TO DO:
Nothing but the lines from the one with "F61L near target" through the final line of the entries below should be written out, each exactly as given.

(Saved data entries)
════

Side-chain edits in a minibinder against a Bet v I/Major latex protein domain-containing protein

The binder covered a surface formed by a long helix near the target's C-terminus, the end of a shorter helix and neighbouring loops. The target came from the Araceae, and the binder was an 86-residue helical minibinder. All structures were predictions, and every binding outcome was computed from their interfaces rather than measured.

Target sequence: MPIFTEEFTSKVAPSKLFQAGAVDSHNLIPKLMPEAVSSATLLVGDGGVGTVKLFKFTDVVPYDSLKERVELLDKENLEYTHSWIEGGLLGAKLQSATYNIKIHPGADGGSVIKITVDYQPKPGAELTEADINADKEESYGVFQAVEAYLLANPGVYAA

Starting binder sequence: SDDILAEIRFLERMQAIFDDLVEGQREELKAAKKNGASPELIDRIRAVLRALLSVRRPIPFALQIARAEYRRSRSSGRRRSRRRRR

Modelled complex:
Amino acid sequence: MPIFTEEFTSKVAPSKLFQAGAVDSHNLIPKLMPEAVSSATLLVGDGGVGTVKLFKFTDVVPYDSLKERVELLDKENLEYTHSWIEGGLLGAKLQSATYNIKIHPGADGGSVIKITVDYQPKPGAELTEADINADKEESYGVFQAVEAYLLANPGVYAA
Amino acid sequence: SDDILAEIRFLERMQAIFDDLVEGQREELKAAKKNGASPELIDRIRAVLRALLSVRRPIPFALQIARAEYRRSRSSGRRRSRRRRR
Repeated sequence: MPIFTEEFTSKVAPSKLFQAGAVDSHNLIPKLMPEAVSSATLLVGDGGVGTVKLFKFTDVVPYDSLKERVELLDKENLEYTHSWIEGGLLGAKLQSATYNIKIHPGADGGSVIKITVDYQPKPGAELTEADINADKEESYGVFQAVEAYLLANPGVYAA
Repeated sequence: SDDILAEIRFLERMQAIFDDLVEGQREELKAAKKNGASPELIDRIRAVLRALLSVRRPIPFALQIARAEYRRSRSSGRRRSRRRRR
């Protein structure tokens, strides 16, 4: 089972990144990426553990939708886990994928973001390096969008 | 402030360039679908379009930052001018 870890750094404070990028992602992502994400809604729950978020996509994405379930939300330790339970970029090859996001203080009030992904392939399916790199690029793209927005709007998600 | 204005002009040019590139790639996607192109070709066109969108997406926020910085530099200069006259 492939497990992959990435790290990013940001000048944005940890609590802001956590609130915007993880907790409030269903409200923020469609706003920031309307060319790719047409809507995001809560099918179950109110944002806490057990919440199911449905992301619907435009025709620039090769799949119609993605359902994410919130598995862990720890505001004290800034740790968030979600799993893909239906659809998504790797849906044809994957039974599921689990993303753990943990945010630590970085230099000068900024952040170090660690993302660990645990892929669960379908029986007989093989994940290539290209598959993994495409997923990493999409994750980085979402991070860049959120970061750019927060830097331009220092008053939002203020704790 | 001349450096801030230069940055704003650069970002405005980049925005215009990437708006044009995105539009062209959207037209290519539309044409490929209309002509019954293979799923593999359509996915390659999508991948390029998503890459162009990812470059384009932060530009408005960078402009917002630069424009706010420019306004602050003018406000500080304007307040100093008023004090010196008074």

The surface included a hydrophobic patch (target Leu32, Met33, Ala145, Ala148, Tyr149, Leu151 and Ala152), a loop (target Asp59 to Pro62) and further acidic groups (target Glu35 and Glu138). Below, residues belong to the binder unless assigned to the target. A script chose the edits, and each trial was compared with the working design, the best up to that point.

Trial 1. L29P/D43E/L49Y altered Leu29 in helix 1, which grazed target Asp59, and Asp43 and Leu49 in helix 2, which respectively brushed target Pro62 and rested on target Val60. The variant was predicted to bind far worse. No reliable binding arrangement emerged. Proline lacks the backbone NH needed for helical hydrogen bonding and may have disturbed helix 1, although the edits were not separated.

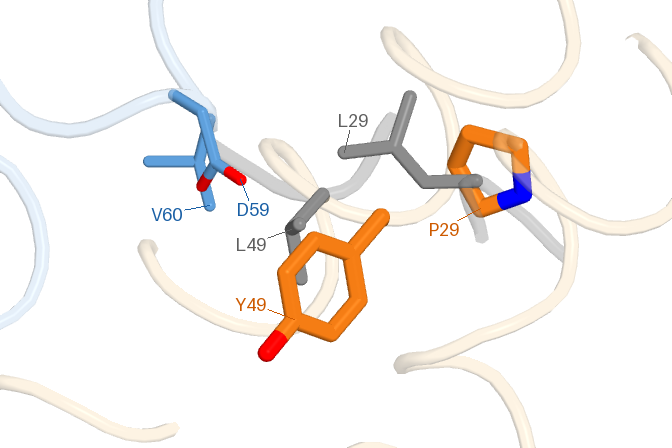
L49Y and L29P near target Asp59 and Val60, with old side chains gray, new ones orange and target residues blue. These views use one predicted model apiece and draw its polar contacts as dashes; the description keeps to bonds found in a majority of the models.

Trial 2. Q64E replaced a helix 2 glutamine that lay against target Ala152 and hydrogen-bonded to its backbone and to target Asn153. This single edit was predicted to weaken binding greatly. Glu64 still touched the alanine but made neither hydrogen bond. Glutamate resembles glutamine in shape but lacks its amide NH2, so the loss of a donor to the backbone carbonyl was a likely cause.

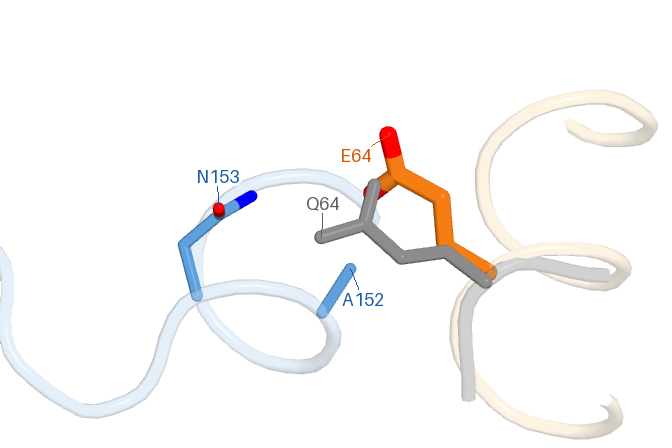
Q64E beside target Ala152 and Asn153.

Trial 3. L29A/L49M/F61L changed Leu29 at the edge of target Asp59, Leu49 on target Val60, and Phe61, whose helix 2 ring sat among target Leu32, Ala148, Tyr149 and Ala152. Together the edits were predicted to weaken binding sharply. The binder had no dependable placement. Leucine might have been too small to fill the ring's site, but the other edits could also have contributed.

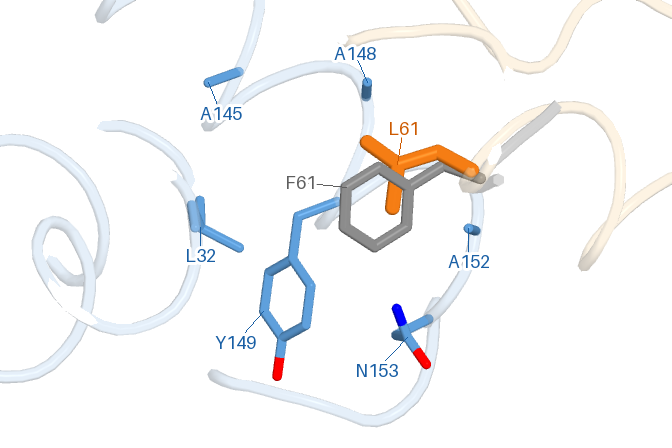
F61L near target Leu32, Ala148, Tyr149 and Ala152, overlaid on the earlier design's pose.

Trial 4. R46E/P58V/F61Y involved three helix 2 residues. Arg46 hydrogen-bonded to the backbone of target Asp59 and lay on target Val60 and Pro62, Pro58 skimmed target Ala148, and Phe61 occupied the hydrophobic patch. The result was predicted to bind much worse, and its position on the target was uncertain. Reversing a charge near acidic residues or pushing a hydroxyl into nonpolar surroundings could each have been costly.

════

YOUR SOLUTION:
F61L near target Leu32, Ala148, Tyr149 and Ala152, overlaid on the earlier design's pose.

Trial 4. R46E/P58V/F61Y involved three helix 2 residues. Arg46 hydrogen-bonded to the backbone of target Asp59 and lay on target Val60 and Pro62, Pro58 skimmed target Ala148, and Phe61 occupied the hydrophobic patch. The result was predicted to bind much worse, and its position on the target was uncertain. Reversing a charge near acidic residues or pushing a hydroxyl into nonpolar surroundings could each have been costly.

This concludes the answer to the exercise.